- **EXERCISE AIM**: Within the listing below, the lines to output run from the one containing "H:Leu31 to Met, overlaid" through the one containing "A: Yes, predicted"; copy them exactly and nothing else.
# # # # # # #
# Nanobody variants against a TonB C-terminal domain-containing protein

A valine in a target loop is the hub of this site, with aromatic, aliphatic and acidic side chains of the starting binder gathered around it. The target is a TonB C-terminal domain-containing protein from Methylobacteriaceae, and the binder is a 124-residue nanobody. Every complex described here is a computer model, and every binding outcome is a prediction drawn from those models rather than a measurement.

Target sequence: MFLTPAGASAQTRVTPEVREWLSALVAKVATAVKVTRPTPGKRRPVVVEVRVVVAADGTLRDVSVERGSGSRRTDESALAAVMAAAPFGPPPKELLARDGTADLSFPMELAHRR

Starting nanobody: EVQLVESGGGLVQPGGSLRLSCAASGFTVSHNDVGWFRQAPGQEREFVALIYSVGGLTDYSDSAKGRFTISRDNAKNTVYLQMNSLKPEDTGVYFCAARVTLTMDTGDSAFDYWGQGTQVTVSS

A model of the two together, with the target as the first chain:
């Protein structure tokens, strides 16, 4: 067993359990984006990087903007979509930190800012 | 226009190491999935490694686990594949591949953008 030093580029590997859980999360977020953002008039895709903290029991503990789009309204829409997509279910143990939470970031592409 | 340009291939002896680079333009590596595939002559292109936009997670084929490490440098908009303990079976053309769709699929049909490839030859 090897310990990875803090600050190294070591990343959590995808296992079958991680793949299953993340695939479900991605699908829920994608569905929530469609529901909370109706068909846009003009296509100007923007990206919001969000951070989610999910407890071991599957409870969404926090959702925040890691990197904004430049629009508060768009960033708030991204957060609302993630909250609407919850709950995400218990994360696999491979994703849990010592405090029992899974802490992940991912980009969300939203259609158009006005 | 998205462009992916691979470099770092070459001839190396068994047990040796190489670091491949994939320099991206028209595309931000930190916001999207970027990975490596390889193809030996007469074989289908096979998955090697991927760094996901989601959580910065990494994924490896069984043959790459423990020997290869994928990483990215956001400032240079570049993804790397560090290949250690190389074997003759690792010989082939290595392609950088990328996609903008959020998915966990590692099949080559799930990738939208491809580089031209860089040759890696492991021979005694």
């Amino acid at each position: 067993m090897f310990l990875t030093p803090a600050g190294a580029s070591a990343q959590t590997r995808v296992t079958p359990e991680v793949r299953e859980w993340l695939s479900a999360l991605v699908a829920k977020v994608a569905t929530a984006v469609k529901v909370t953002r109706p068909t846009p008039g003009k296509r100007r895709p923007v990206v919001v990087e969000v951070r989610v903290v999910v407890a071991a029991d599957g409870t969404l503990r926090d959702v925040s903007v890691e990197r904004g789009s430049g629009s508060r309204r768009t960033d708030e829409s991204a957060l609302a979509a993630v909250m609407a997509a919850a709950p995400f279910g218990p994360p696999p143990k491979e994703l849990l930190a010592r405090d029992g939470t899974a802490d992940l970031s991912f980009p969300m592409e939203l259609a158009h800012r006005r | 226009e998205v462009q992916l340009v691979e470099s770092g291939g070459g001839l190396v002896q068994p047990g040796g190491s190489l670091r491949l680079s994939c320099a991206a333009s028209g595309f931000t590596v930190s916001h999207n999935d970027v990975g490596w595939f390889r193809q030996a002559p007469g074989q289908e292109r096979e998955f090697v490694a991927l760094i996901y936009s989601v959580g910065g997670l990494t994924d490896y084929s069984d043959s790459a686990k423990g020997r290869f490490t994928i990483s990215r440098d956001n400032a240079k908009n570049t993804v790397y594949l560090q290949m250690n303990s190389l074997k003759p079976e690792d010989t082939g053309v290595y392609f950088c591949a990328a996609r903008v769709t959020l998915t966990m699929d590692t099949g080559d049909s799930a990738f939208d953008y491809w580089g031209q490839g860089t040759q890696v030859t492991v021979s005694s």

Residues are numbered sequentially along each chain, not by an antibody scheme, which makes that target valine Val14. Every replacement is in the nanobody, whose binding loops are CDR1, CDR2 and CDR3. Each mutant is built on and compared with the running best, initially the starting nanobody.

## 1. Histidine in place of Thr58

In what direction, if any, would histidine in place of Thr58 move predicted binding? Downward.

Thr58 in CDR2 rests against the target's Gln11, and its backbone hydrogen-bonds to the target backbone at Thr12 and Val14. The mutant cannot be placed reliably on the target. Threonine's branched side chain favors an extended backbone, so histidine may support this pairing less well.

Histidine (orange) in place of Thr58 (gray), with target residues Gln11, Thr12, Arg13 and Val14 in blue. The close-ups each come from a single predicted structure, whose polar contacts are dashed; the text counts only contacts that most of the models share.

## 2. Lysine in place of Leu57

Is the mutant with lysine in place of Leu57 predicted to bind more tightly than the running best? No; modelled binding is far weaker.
# # # # # # #
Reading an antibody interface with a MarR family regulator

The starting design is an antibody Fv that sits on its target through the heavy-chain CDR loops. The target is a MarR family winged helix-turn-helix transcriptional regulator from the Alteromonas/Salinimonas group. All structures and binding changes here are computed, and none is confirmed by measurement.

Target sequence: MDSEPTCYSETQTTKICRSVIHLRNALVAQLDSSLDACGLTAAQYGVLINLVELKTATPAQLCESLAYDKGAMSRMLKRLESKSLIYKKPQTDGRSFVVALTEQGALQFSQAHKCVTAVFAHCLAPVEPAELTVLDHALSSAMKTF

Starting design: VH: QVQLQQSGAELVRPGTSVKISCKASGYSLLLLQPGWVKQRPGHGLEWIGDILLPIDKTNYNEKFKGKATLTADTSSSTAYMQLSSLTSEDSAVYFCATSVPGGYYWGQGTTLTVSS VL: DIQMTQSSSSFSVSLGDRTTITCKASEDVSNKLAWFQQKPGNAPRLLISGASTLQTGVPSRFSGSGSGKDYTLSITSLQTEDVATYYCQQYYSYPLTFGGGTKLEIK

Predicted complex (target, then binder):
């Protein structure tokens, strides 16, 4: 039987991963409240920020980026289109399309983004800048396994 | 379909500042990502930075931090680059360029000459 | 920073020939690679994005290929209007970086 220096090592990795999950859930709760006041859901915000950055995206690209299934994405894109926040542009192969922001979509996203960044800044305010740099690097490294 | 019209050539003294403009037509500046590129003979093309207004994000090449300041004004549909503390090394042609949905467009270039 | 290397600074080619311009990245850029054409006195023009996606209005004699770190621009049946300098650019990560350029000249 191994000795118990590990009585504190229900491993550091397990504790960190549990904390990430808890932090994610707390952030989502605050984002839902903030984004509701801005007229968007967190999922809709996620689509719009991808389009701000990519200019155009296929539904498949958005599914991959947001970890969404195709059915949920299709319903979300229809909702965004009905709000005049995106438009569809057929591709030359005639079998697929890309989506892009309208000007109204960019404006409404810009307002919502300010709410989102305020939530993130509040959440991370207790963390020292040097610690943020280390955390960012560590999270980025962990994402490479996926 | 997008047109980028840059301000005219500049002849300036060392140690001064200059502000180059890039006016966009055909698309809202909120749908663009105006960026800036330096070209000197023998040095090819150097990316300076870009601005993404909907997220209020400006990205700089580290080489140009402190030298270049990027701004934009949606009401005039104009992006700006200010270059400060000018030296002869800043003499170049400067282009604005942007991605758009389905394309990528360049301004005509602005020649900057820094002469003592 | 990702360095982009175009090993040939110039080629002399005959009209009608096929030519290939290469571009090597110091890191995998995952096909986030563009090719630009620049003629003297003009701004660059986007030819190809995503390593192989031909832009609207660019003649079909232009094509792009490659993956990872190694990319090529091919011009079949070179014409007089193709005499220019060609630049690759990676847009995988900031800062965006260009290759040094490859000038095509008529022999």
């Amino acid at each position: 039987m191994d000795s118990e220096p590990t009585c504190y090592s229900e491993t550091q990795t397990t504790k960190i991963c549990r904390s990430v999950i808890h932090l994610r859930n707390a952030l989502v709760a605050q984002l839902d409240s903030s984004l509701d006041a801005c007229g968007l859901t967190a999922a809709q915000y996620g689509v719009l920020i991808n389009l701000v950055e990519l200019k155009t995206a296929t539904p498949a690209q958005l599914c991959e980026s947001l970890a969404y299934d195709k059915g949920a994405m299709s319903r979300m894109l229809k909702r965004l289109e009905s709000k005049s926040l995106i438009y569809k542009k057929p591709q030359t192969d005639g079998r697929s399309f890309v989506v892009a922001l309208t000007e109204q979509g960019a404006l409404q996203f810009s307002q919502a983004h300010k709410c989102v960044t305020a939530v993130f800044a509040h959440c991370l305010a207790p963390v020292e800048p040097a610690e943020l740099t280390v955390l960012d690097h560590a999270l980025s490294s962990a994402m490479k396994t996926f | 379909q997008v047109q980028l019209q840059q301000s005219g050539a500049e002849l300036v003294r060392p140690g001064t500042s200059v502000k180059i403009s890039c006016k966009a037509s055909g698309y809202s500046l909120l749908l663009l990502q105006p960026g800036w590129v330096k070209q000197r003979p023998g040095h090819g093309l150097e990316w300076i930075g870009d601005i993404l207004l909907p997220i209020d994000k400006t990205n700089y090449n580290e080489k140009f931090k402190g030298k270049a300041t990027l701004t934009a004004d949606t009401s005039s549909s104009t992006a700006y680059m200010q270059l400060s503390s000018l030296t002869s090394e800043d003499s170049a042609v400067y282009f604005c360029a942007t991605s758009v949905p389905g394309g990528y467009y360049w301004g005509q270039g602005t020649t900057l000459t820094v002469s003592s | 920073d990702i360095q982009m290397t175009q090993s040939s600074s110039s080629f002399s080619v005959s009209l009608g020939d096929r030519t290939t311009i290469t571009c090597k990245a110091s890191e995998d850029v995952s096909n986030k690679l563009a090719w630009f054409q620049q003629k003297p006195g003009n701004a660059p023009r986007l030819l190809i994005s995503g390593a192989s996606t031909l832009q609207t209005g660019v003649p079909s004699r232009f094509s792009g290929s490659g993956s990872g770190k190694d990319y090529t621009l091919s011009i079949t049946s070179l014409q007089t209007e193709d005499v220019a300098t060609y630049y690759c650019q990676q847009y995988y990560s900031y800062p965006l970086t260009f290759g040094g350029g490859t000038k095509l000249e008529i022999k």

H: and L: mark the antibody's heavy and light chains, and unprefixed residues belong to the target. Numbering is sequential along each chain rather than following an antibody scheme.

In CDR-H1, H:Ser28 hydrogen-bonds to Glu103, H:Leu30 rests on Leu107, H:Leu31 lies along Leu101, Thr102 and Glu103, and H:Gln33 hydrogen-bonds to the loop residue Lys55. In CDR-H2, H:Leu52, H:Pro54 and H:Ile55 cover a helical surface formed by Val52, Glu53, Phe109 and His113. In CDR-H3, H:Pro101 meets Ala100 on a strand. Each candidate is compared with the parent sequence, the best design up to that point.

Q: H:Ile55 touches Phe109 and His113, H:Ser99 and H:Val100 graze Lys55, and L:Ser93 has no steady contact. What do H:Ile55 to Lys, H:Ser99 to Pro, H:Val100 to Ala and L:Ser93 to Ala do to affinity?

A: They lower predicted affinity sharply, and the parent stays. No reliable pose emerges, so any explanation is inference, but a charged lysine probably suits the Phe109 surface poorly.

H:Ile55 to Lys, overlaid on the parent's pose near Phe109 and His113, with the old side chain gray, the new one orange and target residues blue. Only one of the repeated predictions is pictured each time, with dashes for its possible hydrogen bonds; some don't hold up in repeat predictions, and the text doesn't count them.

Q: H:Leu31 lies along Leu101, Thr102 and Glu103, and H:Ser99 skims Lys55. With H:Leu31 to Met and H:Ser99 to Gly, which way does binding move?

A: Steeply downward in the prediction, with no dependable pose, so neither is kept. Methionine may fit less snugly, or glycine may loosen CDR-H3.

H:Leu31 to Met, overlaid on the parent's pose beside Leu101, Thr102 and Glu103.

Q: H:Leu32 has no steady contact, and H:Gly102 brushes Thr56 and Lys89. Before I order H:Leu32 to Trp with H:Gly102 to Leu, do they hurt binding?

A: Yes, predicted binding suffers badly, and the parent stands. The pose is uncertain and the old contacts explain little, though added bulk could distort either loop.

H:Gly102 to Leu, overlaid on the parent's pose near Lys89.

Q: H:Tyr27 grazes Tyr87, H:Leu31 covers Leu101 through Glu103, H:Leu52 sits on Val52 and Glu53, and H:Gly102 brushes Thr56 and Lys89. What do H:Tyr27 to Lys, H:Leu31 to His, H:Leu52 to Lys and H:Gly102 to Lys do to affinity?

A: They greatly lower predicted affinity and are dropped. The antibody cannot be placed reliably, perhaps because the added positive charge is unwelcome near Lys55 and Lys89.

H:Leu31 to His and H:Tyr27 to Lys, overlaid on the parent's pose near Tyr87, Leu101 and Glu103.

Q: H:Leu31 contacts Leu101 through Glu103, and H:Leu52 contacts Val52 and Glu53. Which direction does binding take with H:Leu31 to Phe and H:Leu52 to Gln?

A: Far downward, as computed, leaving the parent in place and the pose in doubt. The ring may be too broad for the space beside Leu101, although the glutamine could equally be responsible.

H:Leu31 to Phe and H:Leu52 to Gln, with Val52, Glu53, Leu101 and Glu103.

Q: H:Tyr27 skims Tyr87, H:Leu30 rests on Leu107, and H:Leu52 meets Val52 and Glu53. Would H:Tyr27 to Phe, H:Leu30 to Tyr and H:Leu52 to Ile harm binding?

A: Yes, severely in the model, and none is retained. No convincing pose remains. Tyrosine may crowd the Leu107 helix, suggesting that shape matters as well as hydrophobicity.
# # # # # # #
- **OUTPUT FOR THIS EXERCISE**:
H:Leu31 to Met, overlaid on the parent's pose beside Leu101, Thr102 and Glu103.

Q: H:Leu32 has no steady contact, and H:Gly102 brushes Thr56 and Lys89. Before I order H:Leu32 to Trp with H:Gly102 to Leu, do they hurt binding?

A: Yes, predicted binding suffers badly, and the parent stands. The pose is uncertain and the old contacts explain little, though added bulk could distort either loop.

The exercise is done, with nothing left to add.